なにやらとんでもない誤解をされようとしていると察したローザは、慌てて身を起こした。
「い、いえあの……誤解です! わたくしは、ラドゥ様に殴られてなんか――」
「姉様。そこの癒術師に怯える必要なんてありません。庇う必要もね」
だが、それは、同じく冷え冷えとした声のベルナルドによって遮られてしまった。
「姉様、下手な嘘は付かない方がいいですよ。殴られもしないで、どうして頭に傷をこさえることになるんです?」
「だ、だからそれは、その、興奮のあまり、わたくしが自分で棚に頭を打ち付けて――」
「そういうところが、嘘が下手だと言うんです。難解な民俗資料に興奮して、あまつさえ気絶するほど自傷する人間なんて、いるわけないでしょう!?」
汚れのない瞳で真っすぐに断じられて、ローザは頭を抱えそうになった。
ここにいるのだ。
「で、でも……っ、本当に――」
「もう、姉様は少し黙っていてください」
ベルナルドはきっぱりと言い渡す。
彼には、ローザが襲われたという確信があった。
もし本当に自分のうっかりで気絶しただけなら、目覚めた時、あんなに怯える必要はないからだ。
暴言か、暴力か――恐らくは、過去の恐怖を引き戻すような何か。それが、昏倒直前の彼女を襲っていたはず。
ローザが必死になってラドゥを庇えば庇うほど、彼女が父親との一件を重ねて、被害を隠そうとしているのではないかと、ベルナルドは疑いを深めずにはいられないのだった。
「やれやれ、茶番がまだ続くようなら、俺はもう帰っていい? せいぜい軽い脳震盪でしょ。

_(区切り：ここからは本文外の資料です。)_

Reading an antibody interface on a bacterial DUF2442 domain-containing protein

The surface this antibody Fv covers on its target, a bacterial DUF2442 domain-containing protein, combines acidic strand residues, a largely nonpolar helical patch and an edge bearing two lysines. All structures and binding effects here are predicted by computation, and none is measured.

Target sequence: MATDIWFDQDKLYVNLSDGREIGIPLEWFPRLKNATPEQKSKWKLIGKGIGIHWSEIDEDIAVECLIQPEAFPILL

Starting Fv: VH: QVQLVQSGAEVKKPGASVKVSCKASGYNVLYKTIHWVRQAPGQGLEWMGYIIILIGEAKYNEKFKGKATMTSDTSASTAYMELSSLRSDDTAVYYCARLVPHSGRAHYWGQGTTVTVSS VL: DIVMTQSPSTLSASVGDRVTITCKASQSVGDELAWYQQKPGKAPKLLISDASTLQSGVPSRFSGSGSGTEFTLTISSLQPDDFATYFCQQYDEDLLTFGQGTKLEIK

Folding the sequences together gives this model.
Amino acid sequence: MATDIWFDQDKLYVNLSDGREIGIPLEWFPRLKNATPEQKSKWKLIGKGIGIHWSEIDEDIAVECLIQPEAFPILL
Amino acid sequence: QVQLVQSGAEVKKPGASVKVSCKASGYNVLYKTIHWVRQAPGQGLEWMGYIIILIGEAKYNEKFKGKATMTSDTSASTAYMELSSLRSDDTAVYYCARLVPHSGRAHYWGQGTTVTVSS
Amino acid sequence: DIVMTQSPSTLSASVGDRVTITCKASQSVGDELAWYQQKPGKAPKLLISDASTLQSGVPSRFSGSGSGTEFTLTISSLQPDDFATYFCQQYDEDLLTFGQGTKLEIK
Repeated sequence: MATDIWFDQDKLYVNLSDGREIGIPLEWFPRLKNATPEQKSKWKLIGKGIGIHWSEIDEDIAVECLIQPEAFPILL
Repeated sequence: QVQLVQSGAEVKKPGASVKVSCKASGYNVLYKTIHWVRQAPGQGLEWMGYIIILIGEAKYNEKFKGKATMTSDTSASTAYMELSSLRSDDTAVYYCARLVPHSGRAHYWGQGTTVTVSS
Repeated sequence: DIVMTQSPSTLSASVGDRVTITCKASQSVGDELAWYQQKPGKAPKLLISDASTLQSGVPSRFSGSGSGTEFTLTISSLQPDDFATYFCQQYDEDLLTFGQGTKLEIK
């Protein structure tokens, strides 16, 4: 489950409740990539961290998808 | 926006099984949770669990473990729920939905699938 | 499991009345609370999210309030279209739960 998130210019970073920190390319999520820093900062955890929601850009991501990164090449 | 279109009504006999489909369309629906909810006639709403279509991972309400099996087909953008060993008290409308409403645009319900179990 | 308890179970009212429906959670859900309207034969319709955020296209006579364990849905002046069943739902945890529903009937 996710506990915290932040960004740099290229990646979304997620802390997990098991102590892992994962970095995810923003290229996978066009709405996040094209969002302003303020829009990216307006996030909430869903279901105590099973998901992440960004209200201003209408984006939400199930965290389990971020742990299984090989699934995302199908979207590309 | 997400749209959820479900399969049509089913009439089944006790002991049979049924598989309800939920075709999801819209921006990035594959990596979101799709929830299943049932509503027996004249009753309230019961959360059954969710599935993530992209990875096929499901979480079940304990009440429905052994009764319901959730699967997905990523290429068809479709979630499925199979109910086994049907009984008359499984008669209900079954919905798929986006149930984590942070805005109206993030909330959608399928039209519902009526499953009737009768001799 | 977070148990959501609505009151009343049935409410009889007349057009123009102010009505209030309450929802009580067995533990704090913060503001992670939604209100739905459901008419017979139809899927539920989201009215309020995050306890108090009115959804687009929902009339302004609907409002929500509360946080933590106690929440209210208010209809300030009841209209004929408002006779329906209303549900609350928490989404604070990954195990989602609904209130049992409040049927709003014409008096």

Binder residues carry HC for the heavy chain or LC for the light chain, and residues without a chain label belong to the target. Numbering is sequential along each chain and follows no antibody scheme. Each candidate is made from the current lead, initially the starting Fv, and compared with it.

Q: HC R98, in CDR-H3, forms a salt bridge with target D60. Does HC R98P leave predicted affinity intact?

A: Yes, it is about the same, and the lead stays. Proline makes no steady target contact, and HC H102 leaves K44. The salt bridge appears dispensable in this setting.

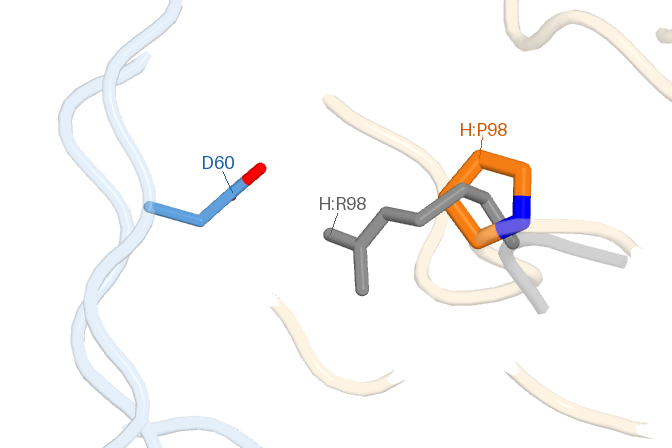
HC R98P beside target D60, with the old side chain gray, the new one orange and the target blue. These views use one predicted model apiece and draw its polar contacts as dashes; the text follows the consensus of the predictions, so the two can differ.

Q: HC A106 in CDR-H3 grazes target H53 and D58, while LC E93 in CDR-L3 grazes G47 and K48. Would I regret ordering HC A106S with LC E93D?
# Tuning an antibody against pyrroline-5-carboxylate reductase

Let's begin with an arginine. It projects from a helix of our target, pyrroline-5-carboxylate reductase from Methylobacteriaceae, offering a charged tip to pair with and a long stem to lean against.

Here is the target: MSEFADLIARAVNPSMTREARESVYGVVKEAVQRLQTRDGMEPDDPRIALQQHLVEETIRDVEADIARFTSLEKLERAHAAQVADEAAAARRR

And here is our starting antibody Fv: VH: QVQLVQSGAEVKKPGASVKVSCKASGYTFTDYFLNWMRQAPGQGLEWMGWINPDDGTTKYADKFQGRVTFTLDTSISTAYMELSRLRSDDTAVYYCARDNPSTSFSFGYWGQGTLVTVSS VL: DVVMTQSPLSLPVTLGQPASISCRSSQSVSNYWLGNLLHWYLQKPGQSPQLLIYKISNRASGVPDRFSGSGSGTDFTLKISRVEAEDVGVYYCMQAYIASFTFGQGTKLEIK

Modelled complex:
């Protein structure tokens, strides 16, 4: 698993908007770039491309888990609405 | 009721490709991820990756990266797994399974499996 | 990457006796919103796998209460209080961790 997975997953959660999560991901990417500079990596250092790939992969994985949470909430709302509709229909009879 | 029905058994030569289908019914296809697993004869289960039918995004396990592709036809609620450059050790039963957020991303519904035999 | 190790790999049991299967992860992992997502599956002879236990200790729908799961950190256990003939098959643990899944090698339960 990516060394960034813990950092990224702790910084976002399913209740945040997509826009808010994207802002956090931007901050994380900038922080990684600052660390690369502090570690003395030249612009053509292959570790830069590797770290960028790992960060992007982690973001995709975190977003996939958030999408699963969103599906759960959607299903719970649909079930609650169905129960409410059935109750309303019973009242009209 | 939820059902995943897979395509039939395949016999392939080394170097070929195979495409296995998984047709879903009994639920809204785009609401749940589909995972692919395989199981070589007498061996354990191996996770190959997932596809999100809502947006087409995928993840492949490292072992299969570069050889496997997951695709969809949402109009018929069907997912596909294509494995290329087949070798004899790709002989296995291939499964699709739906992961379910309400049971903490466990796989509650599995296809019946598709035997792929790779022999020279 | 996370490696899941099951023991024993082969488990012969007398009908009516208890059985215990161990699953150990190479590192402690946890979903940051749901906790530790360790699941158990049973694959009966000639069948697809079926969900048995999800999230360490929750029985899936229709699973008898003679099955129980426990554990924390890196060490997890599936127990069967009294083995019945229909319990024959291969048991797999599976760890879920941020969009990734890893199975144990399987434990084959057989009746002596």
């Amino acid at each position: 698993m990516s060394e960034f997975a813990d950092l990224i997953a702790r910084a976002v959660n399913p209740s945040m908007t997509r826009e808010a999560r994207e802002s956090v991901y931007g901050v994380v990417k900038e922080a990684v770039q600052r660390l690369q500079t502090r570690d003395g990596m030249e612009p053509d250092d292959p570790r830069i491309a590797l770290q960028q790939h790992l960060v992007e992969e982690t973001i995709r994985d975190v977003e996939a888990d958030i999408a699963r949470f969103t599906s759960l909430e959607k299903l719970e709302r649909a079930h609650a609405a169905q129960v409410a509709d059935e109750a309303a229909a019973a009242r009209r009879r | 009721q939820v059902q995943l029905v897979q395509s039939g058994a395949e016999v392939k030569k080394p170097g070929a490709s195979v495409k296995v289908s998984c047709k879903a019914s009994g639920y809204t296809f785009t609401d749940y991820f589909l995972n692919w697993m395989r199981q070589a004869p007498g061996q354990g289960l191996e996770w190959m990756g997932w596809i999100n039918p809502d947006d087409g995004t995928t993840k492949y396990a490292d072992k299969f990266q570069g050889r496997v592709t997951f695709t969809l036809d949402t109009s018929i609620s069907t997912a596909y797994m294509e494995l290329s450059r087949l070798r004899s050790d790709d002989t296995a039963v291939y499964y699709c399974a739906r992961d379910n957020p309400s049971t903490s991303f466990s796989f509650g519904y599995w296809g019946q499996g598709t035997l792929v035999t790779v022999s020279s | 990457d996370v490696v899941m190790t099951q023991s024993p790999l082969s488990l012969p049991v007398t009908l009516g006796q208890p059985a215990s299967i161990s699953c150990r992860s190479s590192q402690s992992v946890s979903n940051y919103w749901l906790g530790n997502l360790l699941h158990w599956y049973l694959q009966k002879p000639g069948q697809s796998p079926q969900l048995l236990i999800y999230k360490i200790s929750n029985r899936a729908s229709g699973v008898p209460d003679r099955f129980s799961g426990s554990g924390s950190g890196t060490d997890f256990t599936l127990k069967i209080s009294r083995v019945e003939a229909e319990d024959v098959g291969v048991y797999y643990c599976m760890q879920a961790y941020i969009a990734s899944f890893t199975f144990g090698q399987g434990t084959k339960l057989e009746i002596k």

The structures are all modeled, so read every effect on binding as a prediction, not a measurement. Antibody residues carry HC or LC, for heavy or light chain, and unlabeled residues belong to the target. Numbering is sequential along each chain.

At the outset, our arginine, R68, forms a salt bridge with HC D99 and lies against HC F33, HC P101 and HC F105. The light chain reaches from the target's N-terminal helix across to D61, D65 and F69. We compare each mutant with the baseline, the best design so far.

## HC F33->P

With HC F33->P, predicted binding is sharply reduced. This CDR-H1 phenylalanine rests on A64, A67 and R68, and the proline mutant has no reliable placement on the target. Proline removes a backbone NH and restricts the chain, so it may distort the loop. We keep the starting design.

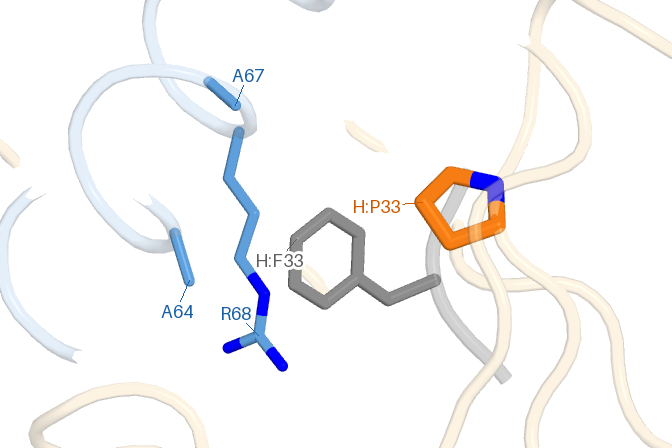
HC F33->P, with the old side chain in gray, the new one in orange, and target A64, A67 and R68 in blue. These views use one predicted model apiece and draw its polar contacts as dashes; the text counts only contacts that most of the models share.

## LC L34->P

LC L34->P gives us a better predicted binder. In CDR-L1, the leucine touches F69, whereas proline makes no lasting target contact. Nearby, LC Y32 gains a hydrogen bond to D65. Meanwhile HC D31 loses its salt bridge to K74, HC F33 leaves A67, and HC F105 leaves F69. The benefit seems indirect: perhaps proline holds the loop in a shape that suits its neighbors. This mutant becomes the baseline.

傷も人間としての底も浅そうだし、傷口には王子が唾でも吐きかけてやったら、その子、大喜びするんじゃない?」
やり取りを白けた顔で見ていたラドゥは、さっさと踵を返そうとする。
さすがにレオンの唾を喜ぶ趣味はないが、底が浅いのも茶番なのも事実だったので、ローザはうっかり彼の慧眼ぶりに感嘆してしまう。
だが、「あ、どうぞ……」みたいなポーズでラドゥを送り出そうとしたローザに代わり、扉口にいたカミルが、彼の腕を掴んで引き留めた。
「待ちなさい。まだ謝罪を聞いていませんよ」
「はっ。さっき『断定はしていない』と言ったその口で、詫びの要求?」
「少なくとも、今ローザ嬢と王子殿下に無礼な口を叩いたのは事実でしょう。正義の守り人の異名を持つ騎士のはしくれとしては、到底見逃せるものではありません」
静かな迫力を滲ませて告げるカミルは、癒力者らしい清廉さと相俟って、正義の使徒のように見える。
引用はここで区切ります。